It is hard to imagine that Shell CEO Peter Voser would allow such injustice to occur on his watch, but Shell has claimed little responsibility for the torture of the Ogoni people and legal action taken against them has been dismissed after timely investigations. The Alien Torte Statute (ATS), heavily utilized by human rights activists I’m legal cases, is a 1789 law that grants jurisdiction to federal courts to hear tort claims by aliens alleging violations of the law of nations. In the recent case of Kiobel vs. Royal Dutch Petroleum (an Ogoni people case), the ATS was not upheld because the Supreme Court Judge Pierre Leval concurred that ATS regulation could not be applied to corporations, but only to individuals who have done harm (Global, 2013/Samp, 2013).

Where can justice be found for this people group? TGE reports that organizations including Amnesty International and Greenpeace are working together and currently conducting thorough investigations and gathering information on Shell to present to the courts. Until then, steps can be taken by those who are informed to bring awareness to this troubling practice that so terribly impacts the Ogoni people:

1. Share: because of Web 2.0, it is virtually possible to let the entire world know of an issue. Make sure your social media friends and networking associates are informed by posting and sharing the information you have read. Information is power.

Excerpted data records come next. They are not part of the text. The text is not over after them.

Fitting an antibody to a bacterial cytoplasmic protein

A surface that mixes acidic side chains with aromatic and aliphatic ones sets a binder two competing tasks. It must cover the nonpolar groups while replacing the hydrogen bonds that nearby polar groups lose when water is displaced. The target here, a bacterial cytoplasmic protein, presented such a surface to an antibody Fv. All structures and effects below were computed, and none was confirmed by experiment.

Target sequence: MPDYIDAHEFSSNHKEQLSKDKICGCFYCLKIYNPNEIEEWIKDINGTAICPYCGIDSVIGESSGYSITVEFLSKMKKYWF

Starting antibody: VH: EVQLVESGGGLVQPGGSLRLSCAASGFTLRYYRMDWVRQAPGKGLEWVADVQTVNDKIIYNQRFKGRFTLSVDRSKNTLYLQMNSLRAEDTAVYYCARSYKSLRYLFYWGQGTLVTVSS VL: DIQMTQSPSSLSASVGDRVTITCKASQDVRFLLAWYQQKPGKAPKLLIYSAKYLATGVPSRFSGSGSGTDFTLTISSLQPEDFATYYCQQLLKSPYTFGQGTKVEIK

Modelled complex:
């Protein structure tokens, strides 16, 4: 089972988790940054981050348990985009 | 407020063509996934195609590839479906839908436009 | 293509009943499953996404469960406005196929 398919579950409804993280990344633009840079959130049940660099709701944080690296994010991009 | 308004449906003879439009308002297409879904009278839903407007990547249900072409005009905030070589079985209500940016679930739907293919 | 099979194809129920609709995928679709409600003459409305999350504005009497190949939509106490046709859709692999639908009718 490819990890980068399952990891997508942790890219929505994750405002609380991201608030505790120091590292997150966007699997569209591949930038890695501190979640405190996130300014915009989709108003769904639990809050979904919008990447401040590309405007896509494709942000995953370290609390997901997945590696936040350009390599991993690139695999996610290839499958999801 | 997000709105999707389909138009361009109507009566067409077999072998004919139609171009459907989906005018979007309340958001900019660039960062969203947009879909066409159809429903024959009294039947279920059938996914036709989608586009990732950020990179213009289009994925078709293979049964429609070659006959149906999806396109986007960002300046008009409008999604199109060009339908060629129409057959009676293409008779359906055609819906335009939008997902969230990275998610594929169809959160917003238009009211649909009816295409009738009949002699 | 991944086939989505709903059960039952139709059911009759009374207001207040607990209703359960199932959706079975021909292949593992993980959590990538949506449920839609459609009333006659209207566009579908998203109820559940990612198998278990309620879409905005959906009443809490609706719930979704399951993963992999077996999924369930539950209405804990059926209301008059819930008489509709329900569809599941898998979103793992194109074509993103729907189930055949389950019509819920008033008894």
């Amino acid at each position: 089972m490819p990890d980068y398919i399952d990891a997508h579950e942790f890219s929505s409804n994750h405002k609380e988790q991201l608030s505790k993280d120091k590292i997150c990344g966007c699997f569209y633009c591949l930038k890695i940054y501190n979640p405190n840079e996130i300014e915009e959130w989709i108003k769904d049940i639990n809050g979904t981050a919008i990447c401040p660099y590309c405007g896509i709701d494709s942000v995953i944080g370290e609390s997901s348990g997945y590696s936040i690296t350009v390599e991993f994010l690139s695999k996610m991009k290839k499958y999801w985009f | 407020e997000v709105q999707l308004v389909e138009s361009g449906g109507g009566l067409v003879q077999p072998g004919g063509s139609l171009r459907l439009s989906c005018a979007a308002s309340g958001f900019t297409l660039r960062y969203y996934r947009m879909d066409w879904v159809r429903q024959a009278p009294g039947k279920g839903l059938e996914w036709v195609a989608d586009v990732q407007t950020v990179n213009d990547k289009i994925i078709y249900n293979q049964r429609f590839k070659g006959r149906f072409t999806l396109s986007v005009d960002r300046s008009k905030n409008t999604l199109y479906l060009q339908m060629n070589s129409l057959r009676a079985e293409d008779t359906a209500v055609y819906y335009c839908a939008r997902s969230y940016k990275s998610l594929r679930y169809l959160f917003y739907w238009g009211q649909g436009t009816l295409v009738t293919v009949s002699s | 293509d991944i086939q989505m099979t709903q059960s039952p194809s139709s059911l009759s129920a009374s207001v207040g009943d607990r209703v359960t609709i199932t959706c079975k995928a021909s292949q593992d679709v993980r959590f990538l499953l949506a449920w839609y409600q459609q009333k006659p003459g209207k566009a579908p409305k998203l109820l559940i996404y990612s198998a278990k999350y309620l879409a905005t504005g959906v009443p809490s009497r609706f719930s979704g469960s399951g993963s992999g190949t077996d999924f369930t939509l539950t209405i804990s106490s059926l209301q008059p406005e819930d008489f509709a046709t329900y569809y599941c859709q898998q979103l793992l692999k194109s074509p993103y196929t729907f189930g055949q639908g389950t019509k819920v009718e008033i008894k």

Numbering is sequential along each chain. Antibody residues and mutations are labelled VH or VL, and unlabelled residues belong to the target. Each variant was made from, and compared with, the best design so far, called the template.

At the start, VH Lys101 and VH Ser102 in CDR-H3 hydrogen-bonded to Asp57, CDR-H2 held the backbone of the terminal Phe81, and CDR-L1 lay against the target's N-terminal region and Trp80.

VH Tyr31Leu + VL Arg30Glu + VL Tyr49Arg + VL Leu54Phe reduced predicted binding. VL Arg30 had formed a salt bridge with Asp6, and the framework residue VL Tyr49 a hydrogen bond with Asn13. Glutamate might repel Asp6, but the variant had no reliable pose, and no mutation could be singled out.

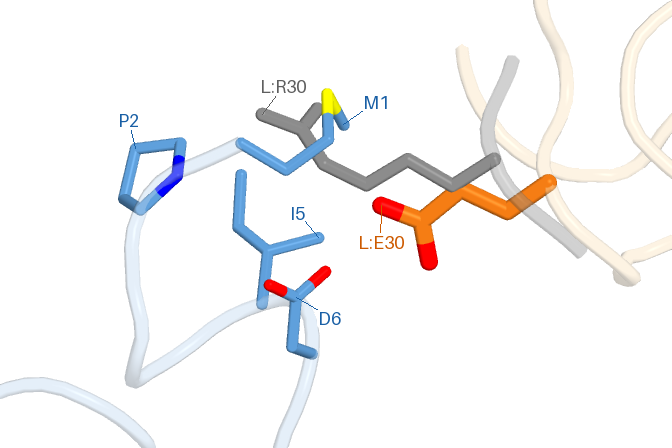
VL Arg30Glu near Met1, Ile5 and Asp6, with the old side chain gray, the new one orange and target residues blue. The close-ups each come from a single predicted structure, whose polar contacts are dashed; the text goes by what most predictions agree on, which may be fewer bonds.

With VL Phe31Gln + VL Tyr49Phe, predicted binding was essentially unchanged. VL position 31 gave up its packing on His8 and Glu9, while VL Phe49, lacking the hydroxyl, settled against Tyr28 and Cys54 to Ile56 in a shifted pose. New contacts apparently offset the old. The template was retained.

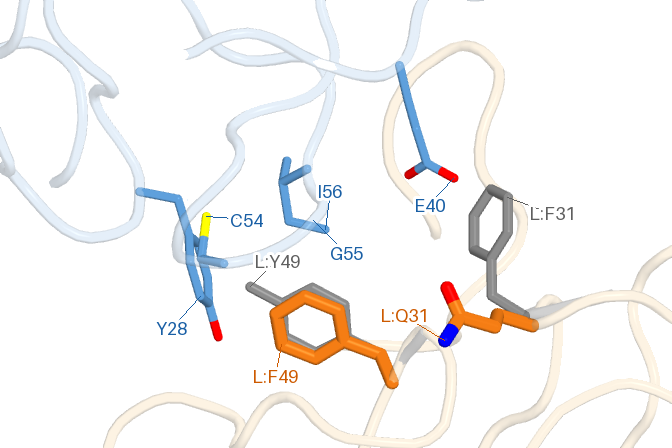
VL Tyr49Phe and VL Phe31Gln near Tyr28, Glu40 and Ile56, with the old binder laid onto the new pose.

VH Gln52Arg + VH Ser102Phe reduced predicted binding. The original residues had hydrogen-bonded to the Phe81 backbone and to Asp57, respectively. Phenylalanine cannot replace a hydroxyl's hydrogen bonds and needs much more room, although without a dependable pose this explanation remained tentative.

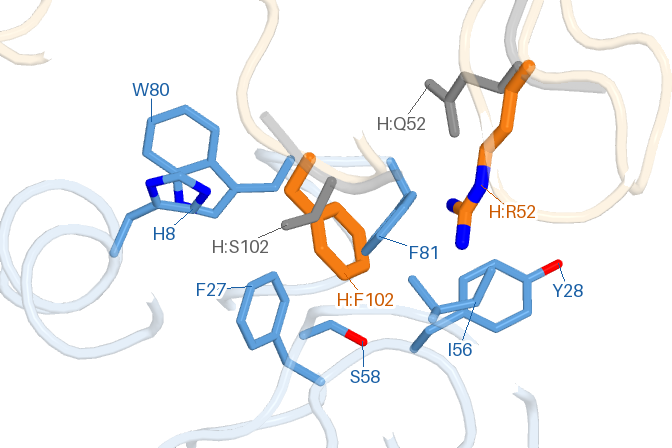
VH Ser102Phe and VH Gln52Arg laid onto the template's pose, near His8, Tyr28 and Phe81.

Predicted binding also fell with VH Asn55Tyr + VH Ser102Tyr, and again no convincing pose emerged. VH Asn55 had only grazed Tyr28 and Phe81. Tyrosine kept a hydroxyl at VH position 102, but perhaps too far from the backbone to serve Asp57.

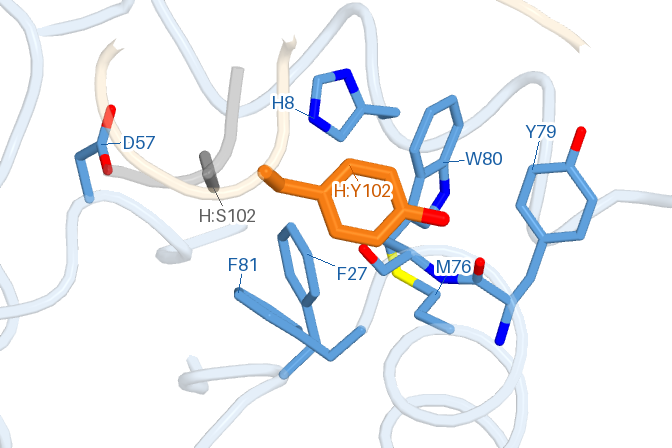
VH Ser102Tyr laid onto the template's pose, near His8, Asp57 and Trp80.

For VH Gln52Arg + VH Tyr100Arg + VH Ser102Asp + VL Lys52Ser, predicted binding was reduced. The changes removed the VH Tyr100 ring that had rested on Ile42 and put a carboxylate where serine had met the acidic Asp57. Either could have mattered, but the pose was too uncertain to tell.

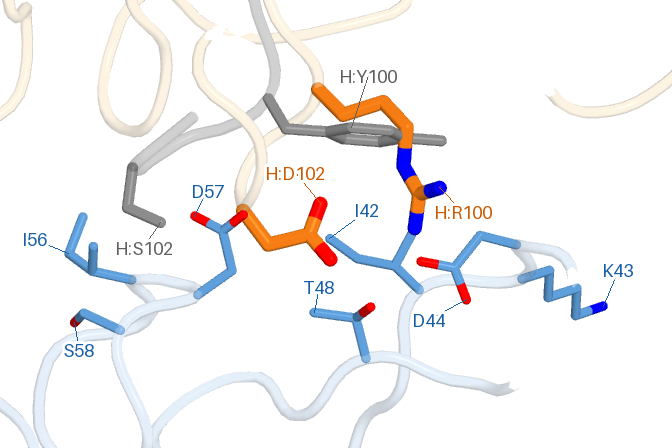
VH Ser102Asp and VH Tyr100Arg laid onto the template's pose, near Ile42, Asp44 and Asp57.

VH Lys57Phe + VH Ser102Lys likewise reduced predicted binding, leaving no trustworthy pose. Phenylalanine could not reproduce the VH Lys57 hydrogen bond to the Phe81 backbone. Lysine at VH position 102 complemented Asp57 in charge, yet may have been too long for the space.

2. Give: donate your time or your resources to the existing campaigns that are working hard to combat this issue. Investigations and legal work take time and money and these teams are going up against massive corporate giants.

3. Research: conduct your own research on Shell and other companies that you are a patron for; collect facts, ask questions, demand justice, vocalize, and invest in companies that are honest and humanitarian.

REFERENCES
Center. (2013). Fact sheet: Shell’s Environmental Devastation in Nigeria. Center for Constitutional Rights. Retrieved from: http://ccrjustice.org/learn-more/faqs/shell%2526%2523039%3Bs-environmental-devastation-Nigeria 

Joshua. (2013). Ogoni People of Nigeria. The Joshua Project. Retrieved from: http://www.joshuaproject.net/people-profile.php?peo3=19639 

Global. (2013). Top Ten Corporate Criminals. The Global Exchange. Retrieved from: http://www.globalexchange.org/corporateHRviolators#Shell 

Alumni. (2013). Top Ten Corporate Criminals Alumni. The Global Exchange. Retrieved from: http://www.globalexchange.org/corporateHRviolators/alums 

Mouawad, J. (2009, June 8). Shell to Pay $15.5 Million to Settle Nigerian Case. The New York Times. Retrieved from: http://www.nytimes.com/2009/06/09/business/global/09shell.html?_r=0 

Samp, R. (2013, April 18). Supreme Court Observations: Kiobel v. Royal Dutch Petroleum & the Future of Alien Tort Litigation. Forbes. Retrieved from: http://www.forbes.com/sites/wlf/2013/04/18/supreme-court-observations-kiobel-v-royal-dutch-petroleum-the-future-of-alien-tort-litigation/

 

Written by Amy Pittman for Professor S. Phillips for International Business class on October 24, 2013.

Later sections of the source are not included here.